For investors, that means:

  • Precious metals can still play a hedge role, but timing matters — they’re vulnerable when real yields rise.
  • Energy remains a volatility-heavy but structurally supported play, where position sizing is critical.

6. Putting today into the 5-year macro structure

Looking at the structural 5-year trends behind today’s moves:

  1. Fed funds rate

    • The policy rate has been trending down since November 2024 (-21.77%), but at 3.63% it’s still high by pre-Covid standards.
  2. Inflation (CPI & core PCE)

    • Inflation has cooled from its peaks, but the last few months show a modest re-acceleration.
    • That’s why tomorrow’s CPI is so crucial: it will answer “Is inflation re-sticking at a higher floor, or still gliding down?”
  3. Labor market & industrial production

    • Unemployment has ticked up from its lows but recently edged down again to 4.3%, signaling a still-resilient labor market.
    • Industrial production turned from a mild downtrend into a +2.4% recovery phase since early 2025.

In summary:

  • The Fed has moved from “emergency high rates” to “still-high but slowly easing”.
  • However, with inflation and jobs still firm, markets don’t believe in a quick return to near-zero rates.
  • Today’s higher yields and AI/crypto corrections are natural side effects of that “high for longer” expectation.

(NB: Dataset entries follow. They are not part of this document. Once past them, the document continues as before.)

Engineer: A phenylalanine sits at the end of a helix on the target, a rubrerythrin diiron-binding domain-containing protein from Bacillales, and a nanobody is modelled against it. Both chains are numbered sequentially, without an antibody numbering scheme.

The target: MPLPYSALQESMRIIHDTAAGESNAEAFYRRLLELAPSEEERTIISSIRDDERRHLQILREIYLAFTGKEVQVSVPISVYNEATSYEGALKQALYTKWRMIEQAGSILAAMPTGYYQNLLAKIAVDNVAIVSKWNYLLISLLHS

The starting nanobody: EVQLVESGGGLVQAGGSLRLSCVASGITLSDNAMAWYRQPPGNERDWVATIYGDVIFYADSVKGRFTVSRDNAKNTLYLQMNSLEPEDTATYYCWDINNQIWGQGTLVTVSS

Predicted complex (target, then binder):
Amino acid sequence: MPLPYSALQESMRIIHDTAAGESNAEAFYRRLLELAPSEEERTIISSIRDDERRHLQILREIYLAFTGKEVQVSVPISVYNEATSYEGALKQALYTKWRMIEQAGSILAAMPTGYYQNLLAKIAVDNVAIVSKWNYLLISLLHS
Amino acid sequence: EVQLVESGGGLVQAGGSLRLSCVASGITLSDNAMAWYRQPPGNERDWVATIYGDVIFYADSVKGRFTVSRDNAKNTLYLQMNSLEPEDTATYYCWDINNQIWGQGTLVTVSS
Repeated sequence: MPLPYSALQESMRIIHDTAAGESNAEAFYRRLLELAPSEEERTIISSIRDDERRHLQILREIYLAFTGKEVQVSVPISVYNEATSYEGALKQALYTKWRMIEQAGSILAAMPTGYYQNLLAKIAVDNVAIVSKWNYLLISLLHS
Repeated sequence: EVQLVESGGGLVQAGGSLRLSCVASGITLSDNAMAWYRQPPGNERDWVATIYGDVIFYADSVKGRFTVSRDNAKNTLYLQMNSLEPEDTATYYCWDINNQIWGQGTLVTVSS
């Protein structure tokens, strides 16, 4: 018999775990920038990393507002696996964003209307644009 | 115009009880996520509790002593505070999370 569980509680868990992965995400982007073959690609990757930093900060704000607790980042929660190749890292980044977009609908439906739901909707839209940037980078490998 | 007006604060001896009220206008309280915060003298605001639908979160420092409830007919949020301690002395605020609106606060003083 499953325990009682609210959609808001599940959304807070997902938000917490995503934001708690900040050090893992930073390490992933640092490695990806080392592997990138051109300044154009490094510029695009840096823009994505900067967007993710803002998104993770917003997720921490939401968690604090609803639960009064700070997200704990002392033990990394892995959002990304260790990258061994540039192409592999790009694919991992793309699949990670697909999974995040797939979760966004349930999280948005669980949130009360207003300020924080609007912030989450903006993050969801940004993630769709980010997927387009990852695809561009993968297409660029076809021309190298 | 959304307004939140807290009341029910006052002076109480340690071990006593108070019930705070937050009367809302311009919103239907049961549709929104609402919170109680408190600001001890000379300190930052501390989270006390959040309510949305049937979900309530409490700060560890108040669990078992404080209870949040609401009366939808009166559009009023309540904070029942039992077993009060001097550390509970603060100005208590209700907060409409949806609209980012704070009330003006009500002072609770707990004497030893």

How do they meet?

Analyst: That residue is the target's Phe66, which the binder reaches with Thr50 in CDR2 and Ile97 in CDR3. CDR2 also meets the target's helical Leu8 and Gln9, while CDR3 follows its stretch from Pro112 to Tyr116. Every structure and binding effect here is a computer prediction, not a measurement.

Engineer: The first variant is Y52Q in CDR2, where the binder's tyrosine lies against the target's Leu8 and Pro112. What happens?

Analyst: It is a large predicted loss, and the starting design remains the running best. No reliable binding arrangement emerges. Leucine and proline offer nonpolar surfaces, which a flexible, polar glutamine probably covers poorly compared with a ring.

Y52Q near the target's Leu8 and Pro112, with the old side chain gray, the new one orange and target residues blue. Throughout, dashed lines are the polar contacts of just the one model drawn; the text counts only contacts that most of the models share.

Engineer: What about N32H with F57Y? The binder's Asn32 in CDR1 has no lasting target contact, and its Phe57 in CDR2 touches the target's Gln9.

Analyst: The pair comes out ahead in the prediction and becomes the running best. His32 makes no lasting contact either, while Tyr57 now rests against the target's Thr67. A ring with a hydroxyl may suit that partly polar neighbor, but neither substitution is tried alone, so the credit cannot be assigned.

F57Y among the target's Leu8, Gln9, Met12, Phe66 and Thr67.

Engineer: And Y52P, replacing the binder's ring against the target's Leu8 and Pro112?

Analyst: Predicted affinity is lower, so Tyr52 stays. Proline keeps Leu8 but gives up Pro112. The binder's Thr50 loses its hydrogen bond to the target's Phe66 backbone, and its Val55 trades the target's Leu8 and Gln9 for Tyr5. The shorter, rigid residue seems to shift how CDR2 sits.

7. What to watch next (June 10 and beyond)

  1. CPI (June 10)

    • If CPI beats expectations on the upside:
      • Yields could move higher → more pressure on growth stocks and crypto.
    • If CPI is softer than expected:
      • Markets may price in earlier or deeper cuts → relief rally in rate-sensitive assets.
  2. Fed communication (speeches, minutes)

    • After digesting jobs and CPI, the Fed’s tone on “path and timing of cuts” will be the next major driver.
  3. Flow data between AI and crypto

    • Watch whether AI continues to hoover up capital, or whether some profits in AI tech cycle back into crypto and other risk assets.

8. One-sentence takeaway

“With the 10-year back above 4.5%, markets were reminded that the easy-money era is over; AI leaders and bitcoin are paying the price for prior exuberance, and tomorrow’s CPI will decide whether today’s move was just a pause — or the opening act of a bigger shakeout.”

This content is for informational purposes only and does not constitute a recommendation to invest in any specific security or asset.